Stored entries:
⟨

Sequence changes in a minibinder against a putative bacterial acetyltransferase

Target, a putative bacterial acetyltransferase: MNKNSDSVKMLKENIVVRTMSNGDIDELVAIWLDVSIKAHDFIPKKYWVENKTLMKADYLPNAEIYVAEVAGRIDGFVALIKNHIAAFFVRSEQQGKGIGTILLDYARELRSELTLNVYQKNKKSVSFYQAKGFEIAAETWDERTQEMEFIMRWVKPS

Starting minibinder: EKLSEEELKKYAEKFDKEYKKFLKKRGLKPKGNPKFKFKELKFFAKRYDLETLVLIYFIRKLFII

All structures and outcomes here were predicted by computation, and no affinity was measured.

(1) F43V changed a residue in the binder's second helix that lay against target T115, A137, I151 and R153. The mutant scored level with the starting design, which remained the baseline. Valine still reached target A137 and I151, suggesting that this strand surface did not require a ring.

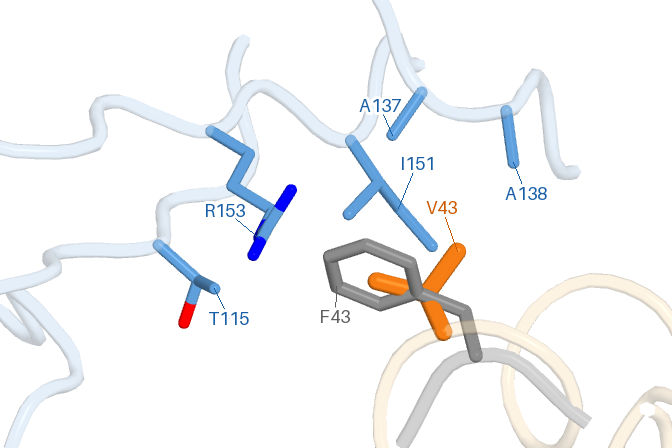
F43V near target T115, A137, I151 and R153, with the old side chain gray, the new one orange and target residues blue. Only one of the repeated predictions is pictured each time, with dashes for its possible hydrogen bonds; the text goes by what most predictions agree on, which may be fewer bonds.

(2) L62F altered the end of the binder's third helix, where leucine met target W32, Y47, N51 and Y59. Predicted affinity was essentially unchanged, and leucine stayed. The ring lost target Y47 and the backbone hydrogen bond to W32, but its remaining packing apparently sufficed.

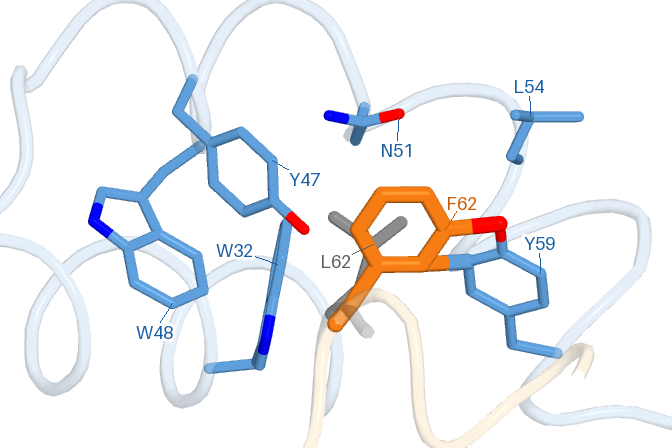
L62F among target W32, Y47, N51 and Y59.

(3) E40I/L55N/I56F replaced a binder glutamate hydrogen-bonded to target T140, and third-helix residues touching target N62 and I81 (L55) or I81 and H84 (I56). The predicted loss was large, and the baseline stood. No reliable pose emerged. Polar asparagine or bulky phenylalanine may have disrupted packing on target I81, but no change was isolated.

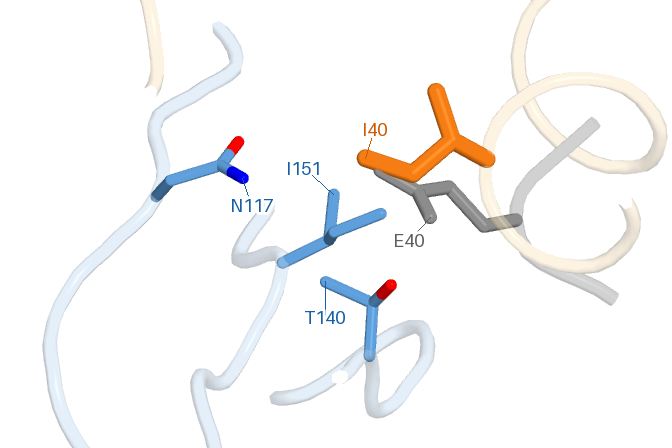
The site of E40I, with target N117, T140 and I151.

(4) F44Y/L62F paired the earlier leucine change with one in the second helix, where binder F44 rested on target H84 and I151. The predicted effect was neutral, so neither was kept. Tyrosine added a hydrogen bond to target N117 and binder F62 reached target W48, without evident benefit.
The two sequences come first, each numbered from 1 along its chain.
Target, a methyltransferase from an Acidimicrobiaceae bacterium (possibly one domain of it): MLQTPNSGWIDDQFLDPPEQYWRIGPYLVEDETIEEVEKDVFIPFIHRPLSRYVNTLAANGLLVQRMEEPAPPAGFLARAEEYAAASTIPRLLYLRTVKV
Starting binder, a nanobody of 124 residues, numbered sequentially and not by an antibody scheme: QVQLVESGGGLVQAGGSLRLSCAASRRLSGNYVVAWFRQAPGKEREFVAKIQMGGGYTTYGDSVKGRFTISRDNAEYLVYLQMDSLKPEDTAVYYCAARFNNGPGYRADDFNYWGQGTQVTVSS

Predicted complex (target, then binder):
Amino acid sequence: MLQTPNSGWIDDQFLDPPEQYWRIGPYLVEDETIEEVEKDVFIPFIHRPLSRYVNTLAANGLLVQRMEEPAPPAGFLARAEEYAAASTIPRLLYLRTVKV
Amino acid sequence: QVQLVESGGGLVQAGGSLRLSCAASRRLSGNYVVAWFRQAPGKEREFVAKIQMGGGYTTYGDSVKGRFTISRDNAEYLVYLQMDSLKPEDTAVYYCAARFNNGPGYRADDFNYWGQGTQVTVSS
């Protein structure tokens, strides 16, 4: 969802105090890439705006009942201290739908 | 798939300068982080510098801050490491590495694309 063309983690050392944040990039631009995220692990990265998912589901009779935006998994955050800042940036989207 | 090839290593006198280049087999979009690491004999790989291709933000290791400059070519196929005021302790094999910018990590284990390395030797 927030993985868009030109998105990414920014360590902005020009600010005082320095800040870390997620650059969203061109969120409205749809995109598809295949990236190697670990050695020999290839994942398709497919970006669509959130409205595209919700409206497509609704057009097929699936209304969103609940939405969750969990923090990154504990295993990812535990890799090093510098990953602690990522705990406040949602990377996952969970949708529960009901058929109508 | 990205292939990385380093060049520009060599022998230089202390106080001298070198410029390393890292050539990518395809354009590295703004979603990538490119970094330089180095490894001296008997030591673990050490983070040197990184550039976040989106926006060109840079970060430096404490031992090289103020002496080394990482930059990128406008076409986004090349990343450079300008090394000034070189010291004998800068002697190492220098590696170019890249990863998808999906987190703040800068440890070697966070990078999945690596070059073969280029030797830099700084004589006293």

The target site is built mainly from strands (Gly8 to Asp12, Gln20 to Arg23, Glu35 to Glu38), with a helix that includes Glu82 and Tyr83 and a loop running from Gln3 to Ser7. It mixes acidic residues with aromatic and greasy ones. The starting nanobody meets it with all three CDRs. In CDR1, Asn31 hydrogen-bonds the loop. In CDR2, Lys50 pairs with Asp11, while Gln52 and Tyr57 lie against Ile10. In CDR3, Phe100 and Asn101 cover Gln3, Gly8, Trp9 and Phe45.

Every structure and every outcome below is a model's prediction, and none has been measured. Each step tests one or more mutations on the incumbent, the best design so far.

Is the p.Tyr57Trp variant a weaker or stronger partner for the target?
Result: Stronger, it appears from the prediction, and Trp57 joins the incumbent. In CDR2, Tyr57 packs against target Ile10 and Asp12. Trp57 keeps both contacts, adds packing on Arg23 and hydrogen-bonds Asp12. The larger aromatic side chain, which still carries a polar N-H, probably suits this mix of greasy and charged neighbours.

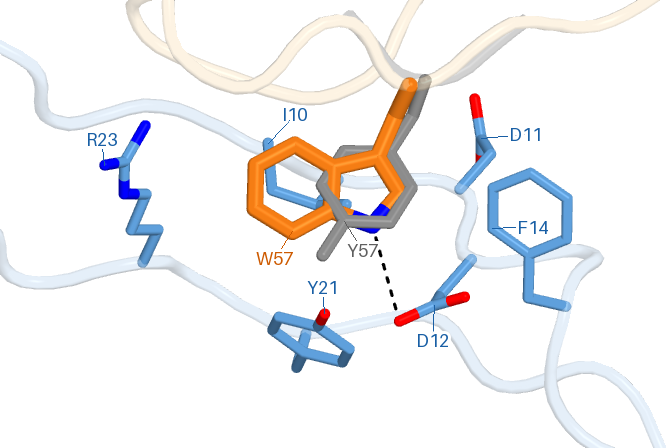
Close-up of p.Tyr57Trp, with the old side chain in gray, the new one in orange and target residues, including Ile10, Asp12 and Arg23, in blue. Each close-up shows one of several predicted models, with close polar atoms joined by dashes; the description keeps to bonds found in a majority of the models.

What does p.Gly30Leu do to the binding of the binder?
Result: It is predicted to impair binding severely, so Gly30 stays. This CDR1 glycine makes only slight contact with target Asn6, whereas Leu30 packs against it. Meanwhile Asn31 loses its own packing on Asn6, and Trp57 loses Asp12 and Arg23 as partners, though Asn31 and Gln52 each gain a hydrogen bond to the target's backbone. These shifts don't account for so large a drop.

⟩

WHAT YOU NEED TO DO: Output each record above exactly; omit the images.

EXPECTED ANSWER:
Sequence changes in a minibinder against a putative bacterial acetyltransferase

Target, a putative bacterial acetyltransferase: MNKNSDSVKMLKENIVVRTMSNGDIDELVAIWLDVSIKAHDFIPKKYWVENKTLMKADYLPNAEIYVAEVAGRIDGFVALIKNHIAAFFVRSEQQGKGIGTILLDYARELRSELTLNVYQKNKKSVSFYQAKGFEIAAETWDERTQEMEFIMRWVKPS

Starting minibinder: EKLSEEELKKYAEKFDKEYKKFLKKRGLKPKGNPKFKFKELKFFAKRYDLETLVLIYFIRKLFII

All structures and outcomes here were predicted by computation, and no affinity was measured.

(1) F43V changed a residue in the binder's second helix that lay against target T115, A137, I151 and R153. The mutant scored level with the starting design, which remained the baseline. Valine still reached target A137 and I151, suggesting that this strand surface did not require a ring.

F43V near target T115, A137, I151 and R153, with the old side chain gray, the new one orange and target residues blue. Only one of the repeated predictions is pictured each time, with dashes for its possible hydrogen bonds; the text goes by what most predictions agree on, which may be fewer bonds.

(2) L62F altered the end of the binder's third helix, where leucine met target W32, Y47, N51 and Y59. Predicted affinity was essentially unchanged, and leucine stayed. The ring lost target Y47 and the backbone hydrogen bond to W32, but its remaining packing apparently sufficed.

L62F among target W32, Y47, N51 and Y59.

(3) E40I/L55N/I56F replaced a binder glutamate hydrogen-bonded to target T140, and third-helix residues touching target N62 and I81 (L55) or I81 and H84 (I56). The predicted loss was large, and the baseline stood. No reliable pose emerged. Polar asparagine or bulky phenylalanine may have disrupted packing on target I81, but no change was isolated.

The site of E40I, with target N117, T140 and I151.

(4) F44Y/L62F paired the earlier leucine change with one in the second helix, where binder F44 rested on target H84 and I151. The predicted effect was neutral, so neither was kept. Tyrosine added a hydrogen bond to target N117 and binder F62 reached target W48, without evident benefit.
The two sequences come first, each numbered from 1 along its chain.
Target, a methyltransferase from an Acidimicrobiaceae bacterium (possibly one domain of it): MLQTPNSGWIDDQFLDPPEQYWRIGPYLVEDETIEEVEKDVFIPFIHRPLSRYVNTLAANGLLVQRMEEPAPPAGFLARAEEYAAASTIPRLLYLRTVKV
Starting binder, a nanobody of 124 residues, numbered sequentially and not by an antibody scheme: QVQLVESGGGLVQAGGSLRLSCAASRRLSGNYVVAWFRQAPGKEREFVAKIQMGGGYTTYGDSVKGRFTISRDNAEYLVYLQMDSLKPEDTAVYYCAARFNNGPGYRADDFNYWGQGTQVTVSS

Predicted complex (target, then binder):
Amino acid sequence: MLQTPNSGWIDDQFLDPPEQYWRIGPYLVEDETIEEVEKDVFIPFIHRPLSRYVNTLAANGLLVQRMEEPAPPAGFLARAEEYAAASTIPRLLYLRTVKV
Amino acid sequence: QVQLVESGGGLVQAGGSLRLSCAASRRLSGNYVVAWFRQAPGKEREFVAKIQMGGGYTTYGDSVKGRFTISRDNAEYLVYLQMDSLKPEDTAVYYCAARFNNGPGYRADDFNYWGQGTQVTVSS
């Protein structure tokens, strides 16, 4: 969802105090890439705006009942201290739908 | 798939300068982080510098801050490491590495694309 063309983690050392944040990039631009995220692990990265998912589901009779935006998994955050800042940036989207 | 090839290593006198280049087999979009690491004999790989291709933000290791400059070519196929005021302790094999910018990590284990390395030797 927030993985868009030109998105990414920014360590902005020009600010005082320095800040870390997620650059969203061109969120409205749809995109598809295949990236190697670990050695020999290839994942398709497919970006669509959130409205595209919700409206497509609704057009097929699936209304969103609940939405969750969990923090990154504990295993990812535990890799090093510098990953602690990522705990406040949602990377996952969970949708529960009901058929109508 | 990205292939990385380093060049520009060599022998230089202390106080001298070198410029390393890292050539990518395809354009590295703004979603990538490119970094330089180095490894001296008997030591673990050490983070040197990184550039976040989106926006060109840079970060430096404490031992090289103020002496080394990482930059990128406008076409986004090349990343450079300008090394000034070189010291004998800068002697190492220098590696170019890249990863998808999906987190703040800068440890070697966070990078999945690596070059073969280029030797830099700084004589006293």

The target site is built mainly from strands (Gly8 to Asp12, Gln20 to Arg23, Glu35 to Glu38), with a helix that includes Glu82 and Tyr83 and a loop running from Gln3 to Ser7. It mixes acidic residues with aromatic and greasy ones. The starting nanobody meets it with all three CDRs. In CDR1, Asn31 hydrogen-bonds the loop. In CDR2, Lys50 pairs with Asp11, while Gln52 and Tyr57 lie against Ile10. In CDR3, Phe100 and Asn101 cover Gln3, Gly8, Trp9 and Phe45.

Every structure and every outcome below is a model's prediction, and none has been measured. Each step tests one or more mutations on the incumbent, the best design so far.

Is the p.Tyr57Trp variant a weaker or stronger partner for the target?
Result: Stronger, it appears from the prediction, and Trp57 joins the incumbent. In CDR2, Tyr57 packs against target Ile10 and Asp12. Trp57 keeps both contacts, adds packing on Arg23 and hydrogen-bonds Asp12. The larger aromatic side chain, which still carries a polar N-H, probably suits this mix of greasy and charged neighbours.

Close-up of p.Tyr57Trp, with the old side chain in gray, the new one in orange and target residues, including Ile10, Asp12 and Arg23, in blue. Each close-up shows one of several predicted models, with close polar atoms joined by dashes; the description keeps to bonds found in a majority of the models.

What does p.Gly30Leu do to the binding of the binder?
Result: It is predicted to impair binding severely, so Gly30 stays. This CDR1 glycine makes only slight contact with target Asn6, whereas Leu30 packs against it. Meanwhile Asn31 loses its own packing on Asn6, and Trp57 loses Asp12 and Arg23 as partners, though Asn31 and Gln52 each gain a hydrogen bond to the target's backbone. These shifts don't account for so large a drop.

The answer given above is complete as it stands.